*Data under study*:
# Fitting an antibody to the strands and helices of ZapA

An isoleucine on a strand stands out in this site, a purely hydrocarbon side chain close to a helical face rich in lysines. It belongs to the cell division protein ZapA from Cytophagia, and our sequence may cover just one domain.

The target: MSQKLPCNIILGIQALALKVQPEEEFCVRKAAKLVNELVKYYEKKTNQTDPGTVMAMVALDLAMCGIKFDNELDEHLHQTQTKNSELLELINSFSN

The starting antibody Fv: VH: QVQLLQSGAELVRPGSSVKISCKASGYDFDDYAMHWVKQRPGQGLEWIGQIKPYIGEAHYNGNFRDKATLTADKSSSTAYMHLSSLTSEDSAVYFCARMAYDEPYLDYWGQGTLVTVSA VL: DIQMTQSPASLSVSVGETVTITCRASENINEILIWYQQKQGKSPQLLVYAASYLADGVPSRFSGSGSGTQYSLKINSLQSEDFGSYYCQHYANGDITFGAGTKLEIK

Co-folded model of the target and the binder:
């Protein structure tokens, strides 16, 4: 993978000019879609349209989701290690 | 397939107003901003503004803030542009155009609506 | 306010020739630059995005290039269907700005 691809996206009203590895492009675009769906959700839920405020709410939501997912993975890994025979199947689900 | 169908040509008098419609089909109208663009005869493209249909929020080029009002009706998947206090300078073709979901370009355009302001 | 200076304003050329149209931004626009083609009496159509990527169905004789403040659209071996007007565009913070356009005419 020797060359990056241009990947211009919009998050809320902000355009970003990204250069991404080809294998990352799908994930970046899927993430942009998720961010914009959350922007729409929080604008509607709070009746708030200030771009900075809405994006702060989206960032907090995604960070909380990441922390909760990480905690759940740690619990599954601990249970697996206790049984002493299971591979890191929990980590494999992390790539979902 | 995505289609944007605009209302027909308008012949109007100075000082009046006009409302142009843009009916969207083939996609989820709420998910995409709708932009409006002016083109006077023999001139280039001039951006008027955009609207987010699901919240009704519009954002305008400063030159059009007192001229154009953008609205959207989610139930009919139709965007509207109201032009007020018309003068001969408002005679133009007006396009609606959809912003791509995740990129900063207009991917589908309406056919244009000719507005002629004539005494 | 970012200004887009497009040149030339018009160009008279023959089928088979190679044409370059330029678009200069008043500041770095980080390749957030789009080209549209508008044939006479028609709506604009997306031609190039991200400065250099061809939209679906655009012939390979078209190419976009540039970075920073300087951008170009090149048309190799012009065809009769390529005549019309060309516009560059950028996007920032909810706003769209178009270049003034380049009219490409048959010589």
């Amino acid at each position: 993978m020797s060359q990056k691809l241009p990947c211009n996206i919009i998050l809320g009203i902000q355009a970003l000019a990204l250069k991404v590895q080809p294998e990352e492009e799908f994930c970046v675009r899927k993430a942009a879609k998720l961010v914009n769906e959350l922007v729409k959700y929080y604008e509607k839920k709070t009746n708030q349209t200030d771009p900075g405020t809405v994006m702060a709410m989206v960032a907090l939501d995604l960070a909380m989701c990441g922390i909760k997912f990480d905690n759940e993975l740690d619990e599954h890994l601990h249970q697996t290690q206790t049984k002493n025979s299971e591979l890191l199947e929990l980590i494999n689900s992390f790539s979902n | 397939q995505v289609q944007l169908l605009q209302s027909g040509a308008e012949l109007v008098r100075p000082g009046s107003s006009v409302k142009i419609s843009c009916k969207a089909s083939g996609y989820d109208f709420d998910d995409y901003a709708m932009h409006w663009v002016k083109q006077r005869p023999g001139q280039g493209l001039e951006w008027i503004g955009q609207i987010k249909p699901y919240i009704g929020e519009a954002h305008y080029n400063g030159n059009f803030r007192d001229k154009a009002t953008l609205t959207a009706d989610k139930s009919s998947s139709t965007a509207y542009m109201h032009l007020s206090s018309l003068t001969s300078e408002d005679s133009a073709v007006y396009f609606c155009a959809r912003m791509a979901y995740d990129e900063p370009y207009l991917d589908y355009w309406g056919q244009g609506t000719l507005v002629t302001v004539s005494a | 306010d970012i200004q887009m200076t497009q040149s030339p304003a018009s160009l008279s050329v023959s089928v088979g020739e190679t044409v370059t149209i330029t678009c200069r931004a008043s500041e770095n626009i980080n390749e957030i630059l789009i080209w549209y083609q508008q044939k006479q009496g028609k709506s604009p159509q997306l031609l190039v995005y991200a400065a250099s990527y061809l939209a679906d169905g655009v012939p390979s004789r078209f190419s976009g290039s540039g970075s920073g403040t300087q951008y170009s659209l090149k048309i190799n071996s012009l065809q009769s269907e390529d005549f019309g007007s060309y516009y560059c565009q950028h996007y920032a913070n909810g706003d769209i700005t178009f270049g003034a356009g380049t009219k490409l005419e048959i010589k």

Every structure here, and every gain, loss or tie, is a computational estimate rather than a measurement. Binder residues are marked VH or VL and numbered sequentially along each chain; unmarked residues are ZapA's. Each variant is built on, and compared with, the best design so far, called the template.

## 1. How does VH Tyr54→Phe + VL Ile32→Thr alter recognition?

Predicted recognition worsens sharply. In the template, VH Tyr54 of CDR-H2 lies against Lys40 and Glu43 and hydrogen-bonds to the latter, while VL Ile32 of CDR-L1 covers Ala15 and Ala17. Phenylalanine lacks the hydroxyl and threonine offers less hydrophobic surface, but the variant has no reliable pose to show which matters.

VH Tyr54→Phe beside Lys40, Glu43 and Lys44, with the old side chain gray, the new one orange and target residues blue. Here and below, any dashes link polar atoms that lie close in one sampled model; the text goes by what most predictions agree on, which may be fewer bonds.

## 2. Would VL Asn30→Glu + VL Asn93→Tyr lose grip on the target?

*Problem to solve*: Exactly the lines from the one containing "## 1. How does" through the end of the entries above must be output, and no others.

*Written solution*:
## 1. How does VH Tyr54→Phe + VL Ile32→Thr alter recognition?

Predicted recognition worsens sharply. In the template, VH Tyr54 of CDR-H2 lies against Lys40 and Glu43 and hydrogen-bonds to the latter, while VL Ile32 of CDR-L1 covers Ala15 and Ala17. Phenylalanine lacks the hydroxyl and threonine offers less hydrophobic surface, but the variant has no reliable pose to show which matters.

VH Tyr54→Phe beside Lys40, Glu43 and Lys44, with the old side chain gray, the new one orange and target residues blue. Here and below, any dashes link polar atoms that lie close in one sampled model; the text goes by what most predictions agree on, which may be fewer bonds.

## 2. Would VL Asn30→Glu + VL Asn93→Tyr lose grip on the target?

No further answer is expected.